Eine kleine Umfrage im Bekanntenkreis hat ergeben: Einige unserer Freunde leben vegetarisch, aber niemand vegan. Über Essgewohnheiten Bescheid zu wissen ist wichtig, denn was machen Sie, wenn der neue Partner von Freun­din X, der sich laktose-, gluten-, fructose- und kohlenhydratfrei ernährt, mitkommt? Soll er dasitzen und Gurken essen? Weitere Ergebnisse der kleinen Erhebung: Erstaun­lich viele rauchen, oft heimlich, wenn die Kinder schlafen, oder elektrisch. Die meisten trinken, wenn auch mäßig. Niemand twittert. Das erstaunlichste Ergebnis aber: Etwa die Hälfte unseres Bekanntenkreises besitzt keinen Fernseher. Keiner aus dieser Gruppe verbringt sein Leben von der Welt abgewandt im Wald. Ganz im Gegenteil: Sie nutzen soziale Netzwerke, streamen und whatsappen, was das Zeug hält, aber eben nicht: Fernsehen.
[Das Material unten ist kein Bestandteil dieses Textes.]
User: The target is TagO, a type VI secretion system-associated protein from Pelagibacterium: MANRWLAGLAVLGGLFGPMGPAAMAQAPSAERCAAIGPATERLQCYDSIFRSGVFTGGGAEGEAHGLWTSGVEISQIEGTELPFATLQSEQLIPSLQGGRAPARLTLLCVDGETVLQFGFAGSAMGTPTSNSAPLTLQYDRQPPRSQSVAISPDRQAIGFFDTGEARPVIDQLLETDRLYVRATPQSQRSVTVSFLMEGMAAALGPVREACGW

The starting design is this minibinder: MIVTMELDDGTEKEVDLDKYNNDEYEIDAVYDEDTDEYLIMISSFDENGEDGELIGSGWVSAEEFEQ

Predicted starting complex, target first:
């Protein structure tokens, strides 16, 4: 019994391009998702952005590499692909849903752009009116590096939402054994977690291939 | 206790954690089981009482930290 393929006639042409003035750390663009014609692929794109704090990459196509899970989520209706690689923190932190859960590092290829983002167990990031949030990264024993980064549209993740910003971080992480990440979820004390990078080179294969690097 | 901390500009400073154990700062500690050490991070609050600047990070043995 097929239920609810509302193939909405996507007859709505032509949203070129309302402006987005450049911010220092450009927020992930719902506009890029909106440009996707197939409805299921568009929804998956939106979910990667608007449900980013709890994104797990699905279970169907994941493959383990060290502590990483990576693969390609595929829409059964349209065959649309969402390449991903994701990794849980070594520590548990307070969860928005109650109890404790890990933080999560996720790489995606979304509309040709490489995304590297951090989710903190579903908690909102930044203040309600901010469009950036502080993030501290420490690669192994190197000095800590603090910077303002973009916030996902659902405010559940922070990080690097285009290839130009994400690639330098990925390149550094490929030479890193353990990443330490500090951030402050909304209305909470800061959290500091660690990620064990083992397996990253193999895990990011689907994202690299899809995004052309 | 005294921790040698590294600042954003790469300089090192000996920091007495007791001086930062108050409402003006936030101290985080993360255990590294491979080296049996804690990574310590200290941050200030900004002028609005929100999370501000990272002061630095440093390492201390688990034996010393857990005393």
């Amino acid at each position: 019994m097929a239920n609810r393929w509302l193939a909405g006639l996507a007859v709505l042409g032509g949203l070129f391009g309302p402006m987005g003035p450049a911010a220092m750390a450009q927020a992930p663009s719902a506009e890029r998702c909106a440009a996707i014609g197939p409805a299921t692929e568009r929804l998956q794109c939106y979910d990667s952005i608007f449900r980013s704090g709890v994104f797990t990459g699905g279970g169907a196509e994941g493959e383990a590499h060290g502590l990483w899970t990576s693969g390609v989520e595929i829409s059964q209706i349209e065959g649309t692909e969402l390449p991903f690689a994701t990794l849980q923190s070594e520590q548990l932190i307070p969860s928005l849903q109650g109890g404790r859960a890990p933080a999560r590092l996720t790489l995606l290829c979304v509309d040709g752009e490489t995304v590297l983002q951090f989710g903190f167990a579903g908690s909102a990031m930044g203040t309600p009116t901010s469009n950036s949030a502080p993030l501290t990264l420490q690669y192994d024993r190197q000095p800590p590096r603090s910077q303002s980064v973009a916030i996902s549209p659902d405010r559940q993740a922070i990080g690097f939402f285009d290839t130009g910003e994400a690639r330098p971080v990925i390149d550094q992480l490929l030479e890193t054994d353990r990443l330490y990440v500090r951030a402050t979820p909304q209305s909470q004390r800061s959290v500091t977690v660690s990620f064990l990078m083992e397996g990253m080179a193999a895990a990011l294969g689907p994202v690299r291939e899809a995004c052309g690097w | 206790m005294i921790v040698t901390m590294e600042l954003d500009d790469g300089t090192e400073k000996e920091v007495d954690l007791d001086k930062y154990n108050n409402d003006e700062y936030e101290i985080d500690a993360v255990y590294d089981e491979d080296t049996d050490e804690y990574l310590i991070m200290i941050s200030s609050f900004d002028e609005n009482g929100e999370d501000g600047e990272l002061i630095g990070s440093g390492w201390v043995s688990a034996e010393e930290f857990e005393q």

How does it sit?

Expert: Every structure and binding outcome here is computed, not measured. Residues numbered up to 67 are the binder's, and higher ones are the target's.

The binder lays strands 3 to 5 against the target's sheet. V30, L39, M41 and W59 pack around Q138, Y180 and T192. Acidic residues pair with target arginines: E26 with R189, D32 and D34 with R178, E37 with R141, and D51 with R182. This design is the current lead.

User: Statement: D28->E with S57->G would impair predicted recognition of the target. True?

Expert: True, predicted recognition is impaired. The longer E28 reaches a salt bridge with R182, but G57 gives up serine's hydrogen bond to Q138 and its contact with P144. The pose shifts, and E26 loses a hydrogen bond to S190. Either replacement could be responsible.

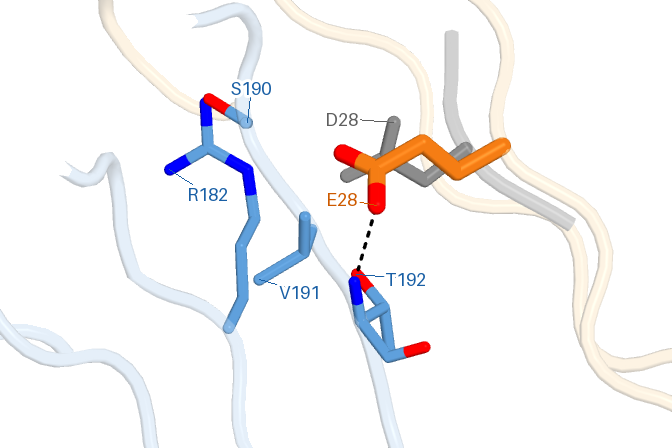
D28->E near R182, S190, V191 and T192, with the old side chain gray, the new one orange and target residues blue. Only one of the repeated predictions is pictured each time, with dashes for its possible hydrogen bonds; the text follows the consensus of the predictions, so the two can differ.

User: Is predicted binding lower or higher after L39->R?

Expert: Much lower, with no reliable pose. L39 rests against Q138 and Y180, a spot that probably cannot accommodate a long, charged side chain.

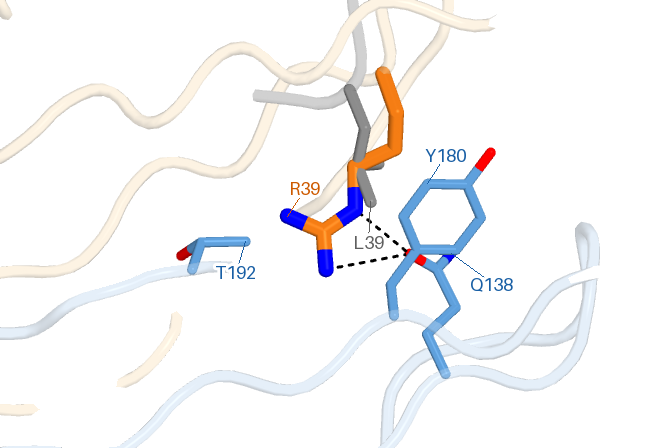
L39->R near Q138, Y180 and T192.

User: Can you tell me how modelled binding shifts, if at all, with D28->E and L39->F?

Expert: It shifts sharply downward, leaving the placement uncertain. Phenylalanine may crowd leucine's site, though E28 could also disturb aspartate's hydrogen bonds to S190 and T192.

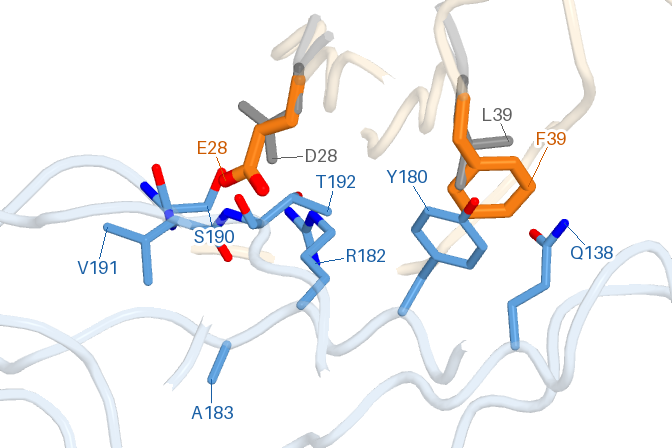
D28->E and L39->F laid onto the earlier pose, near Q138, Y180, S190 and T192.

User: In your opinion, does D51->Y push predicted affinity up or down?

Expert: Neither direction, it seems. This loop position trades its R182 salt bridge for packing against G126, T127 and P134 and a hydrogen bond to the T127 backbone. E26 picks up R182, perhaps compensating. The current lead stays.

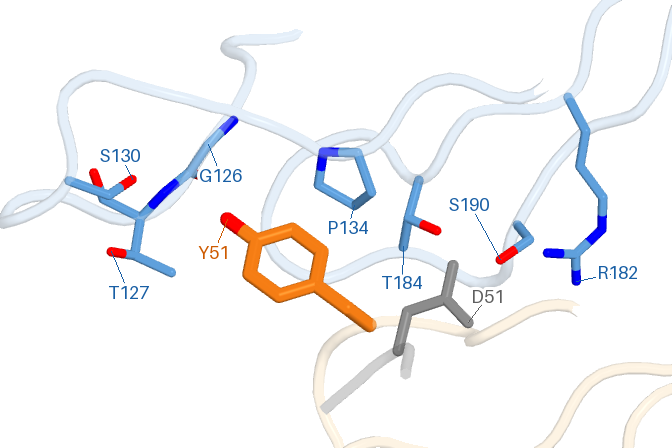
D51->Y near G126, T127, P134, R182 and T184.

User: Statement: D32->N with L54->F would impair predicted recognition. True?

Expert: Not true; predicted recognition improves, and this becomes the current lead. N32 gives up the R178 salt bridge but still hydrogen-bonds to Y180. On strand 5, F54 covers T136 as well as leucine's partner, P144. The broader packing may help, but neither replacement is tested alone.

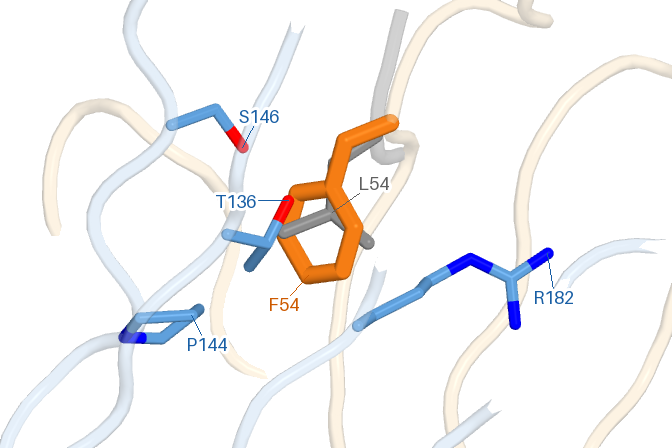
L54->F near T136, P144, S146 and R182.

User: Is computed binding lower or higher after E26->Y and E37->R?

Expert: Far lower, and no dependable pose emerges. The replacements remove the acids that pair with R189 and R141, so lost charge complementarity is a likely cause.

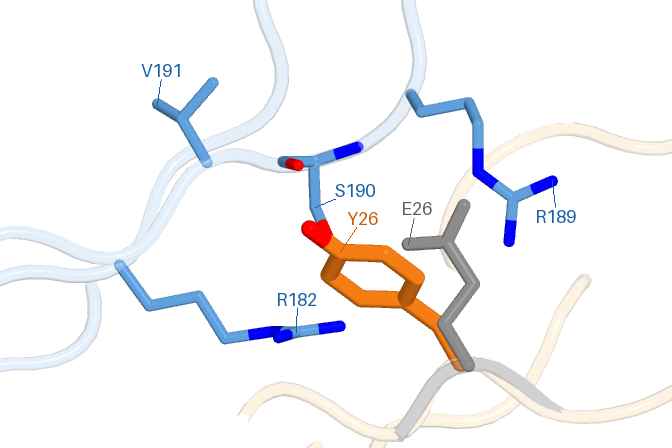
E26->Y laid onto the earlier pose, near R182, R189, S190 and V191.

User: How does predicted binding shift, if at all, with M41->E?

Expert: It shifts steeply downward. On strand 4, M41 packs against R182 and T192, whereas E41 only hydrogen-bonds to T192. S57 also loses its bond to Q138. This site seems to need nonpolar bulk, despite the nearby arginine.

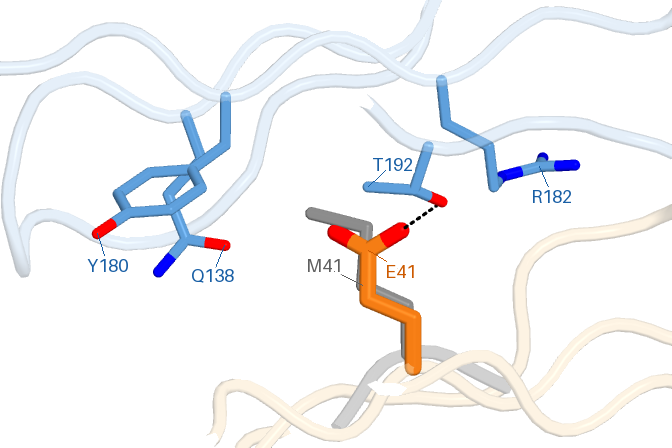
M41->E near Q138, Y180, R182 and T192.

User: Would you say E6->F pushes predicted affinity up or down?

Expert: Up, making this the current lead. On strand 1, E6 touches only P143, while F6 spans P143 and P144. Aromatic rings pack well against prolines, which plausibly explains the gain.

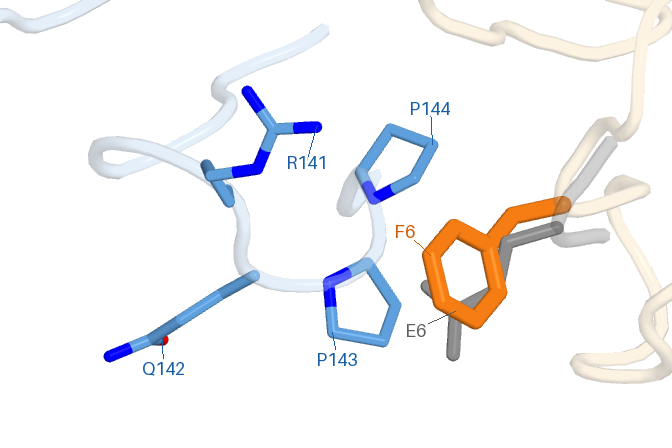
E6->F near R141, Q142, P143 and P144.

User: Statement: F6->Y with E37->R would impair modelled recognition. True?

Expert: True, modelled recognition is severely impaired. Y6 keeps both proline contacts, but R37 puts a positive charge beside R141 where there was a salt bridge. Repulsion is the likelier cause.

Im Gegensatz zu den Fleischlosen, bei denen ein saftiges Schnitzel vor der Nase entweder Schulterzucken oder ­Empörung hervorruft, stürzen sich die Fernsehlosen auf das Objekt der Verachtung wie ein in der Wüste Verschollener auf den Wassereimer. „Ich mach mal aus“, sagen Sie, sobald der Besuch eintritt, „Nein, nein! Lass an!“ sagt der Besuch und schnappt sich gierig die Fernbedienung.   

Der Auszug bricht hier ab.